Me and Gaz are a family now.
Yeah.
That's probably what he's telling her at the flat.
- Gaz and Donna are at the flat? - Yeah.
It was really tense.
Like Angie and Den - Christmas Day '86.
It's fine.
They both totally regret it.
It was a mistake.
Yeah, you're right.
Just because they've got this raw, passionate electricity between them doesn't mean anything will happen.
Course not.
But I might just nip round there and check they're OK.
I don't suppose you'd let me buy you that drink now, would you? I'm not doing anything with you.
Not until I find out what's wrong with you! Well, there is something.
I knew it! You've got no nipples.
You eat dogs.
You're wearing women's underwear! That's it, isn't it? Show me! - Wait! That's not it.
- What is it, then? You'll laugh.
Everyone laughs.
I promise I won't.
Just tell me.
It's my surname.
It's unusual.
Oh, God, it's not Stringfellow, is it? No.
It's Chegg.
What? My name's Scott Chegg.
That's it? Isn't that enough? I was bullied for years.

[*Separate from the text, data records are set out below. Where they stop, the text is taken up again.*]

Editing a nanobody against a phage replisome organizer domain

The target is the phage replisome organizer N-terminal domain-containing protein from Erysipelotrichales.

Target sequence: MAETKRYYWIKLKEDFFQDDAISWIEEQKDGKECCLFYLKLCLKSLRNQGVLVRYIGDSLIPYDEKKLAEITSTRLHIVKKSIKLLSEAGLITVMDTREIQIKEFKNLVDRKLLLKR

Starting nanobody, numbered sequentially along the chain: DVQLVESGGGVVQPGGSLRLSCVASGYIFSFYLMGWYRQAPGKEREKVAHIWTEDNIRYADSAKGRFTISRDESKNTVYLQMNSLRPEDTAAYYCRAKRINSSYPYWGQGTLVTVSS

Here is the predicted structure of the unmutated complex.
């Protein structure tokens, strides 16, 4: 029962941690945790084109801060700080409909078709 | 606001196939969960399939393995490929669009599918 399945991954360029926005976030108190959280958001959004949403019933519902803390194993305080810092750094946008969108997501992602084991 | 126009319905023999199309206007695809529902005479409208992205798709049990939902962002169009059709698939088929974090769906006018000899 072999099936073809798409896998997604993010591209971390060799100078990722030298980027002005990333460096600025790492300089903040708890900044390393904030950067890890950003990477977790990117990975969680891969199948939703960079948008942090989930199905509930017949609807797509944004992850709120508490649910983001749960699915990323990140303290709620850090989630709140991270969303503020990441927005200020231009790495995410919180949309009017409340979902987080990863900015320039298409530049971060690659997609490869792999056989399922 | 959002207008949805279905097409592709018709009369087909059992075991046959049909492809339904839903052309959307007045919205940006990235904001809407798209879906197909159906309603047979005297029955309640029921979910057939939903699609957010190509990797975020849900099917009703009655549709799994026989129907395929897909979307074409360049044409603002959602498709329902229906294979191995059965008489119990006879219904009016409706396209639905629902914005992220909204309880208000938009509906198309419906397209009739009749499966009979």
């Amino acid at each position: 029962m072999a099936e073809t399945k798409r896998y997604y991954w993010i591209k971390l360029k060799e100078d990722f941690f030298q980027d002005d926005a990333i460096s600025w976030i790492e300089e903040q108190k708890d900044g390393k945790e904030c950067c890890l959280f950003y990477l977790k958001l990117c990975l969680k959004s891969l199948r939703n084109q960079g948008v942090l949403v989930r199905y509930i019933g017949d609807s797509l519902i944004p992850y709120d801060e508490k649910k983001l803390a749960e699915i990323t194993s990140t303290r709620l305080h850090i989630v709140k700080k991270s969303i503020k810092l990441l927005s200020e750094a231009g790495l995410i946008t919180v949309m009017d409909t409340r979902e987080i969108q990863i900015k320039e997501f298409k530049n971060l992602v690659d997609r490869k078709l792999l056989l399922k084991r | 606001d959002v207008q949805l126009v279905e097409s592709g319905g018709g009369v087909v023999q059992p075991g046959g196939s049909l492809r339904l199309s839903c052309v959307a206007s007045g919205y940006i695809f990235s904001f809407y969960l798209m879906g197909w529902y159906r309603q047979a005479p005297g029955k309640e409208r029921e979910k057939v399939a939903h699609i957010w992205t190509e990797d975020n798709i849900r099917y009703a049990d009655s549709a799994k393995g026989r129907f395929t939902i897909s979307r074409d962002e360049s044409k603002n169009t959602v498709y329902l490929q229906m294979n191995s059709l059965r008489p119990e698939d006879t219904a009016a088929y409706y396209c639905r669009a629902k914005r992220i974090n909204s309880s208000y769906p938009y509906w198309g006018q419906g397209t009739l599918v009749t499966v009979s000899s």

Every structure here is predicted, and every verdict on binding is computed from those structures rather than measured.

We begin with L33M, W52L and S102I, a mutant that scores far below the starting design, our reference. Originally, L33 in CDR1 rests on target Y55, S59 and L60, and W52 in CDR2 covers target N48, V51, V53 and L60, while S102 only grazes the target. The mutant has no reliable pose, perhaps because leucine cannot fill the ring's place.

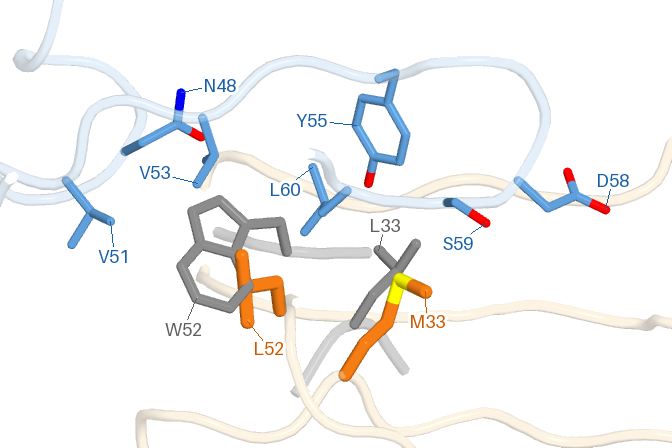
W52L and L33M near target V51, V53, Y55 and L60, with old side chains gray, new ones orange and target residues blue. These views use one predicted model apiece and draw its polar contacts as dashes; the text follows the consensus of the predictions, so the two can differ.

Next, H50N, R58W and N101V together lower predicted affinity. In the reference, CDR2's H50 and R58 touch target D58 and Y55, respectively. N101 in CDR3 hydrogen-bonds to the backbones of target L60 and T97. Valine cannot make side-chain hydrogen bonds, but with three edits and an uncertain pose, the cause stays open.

The other boys grabbed me and rolled me in breadcrumbs in home economics.
That name has been a curse.
Well, Scott is a stupid name, but I can live with it.
So you might want to go out sometime? Yes, I think I might.
I just appreciate honesty.
It's important to get all the little secrets out before jumping into a relationship.
I agree.
- (BABY CRIES) - Is that YOUR baby? Let's get you nice and drunk.
Then I can tell you all about me.
Only me! Just making sure everything's all Janet, er Wesley We were just having a sleep.
For old times' sake.
A sleep? Then why has Donna got a used condom in her hair? It's conditioning.
It's good for split ends.
Well, I'm satisfied.
Let's go get some eggs.
I can't believe you two.
Gaz, you promised me this wouldn't happen again! Do you want to get in? No, I do not! We're not French! We can't keep doing this.
She's right.
This is ridiculous.
Ridiculous or strangely arousing? You're a dick! Do you love me at all? You know I do.
And I love Corinthian more than anything.
Then why do you keep doing this? Because because I love Donna, too.
That didn't seem to matter when you were shagging me behind HER back! You said you wanted to be with me.
Did we go through all that shit for nothing? I'm sorry, Janet.
I never meant for this to happen, but I've been kidding myself.
I wish I didn't but I love him too.
I always have.
What are we going to do? I don't know.
But we can't go on like this.
This isn't fair on any of us.
You've got to choose, Gaz.
It's impossible! It's like trying to choose between Ant and Dec.
You have to decide what you want once and for all.
Janet's right.
It's make-your-mind-up time.
There'll be no going back after this.
It's up to you, Gaz.
So who's it going to be? Hey, Mr Bartender, give me a drink I want a cold, wet glass with bubbles in it And that doesn't mean I can't handle anything stronger now Just think I'll wait a while I'll have a pint of lager, please And a pack of flakies.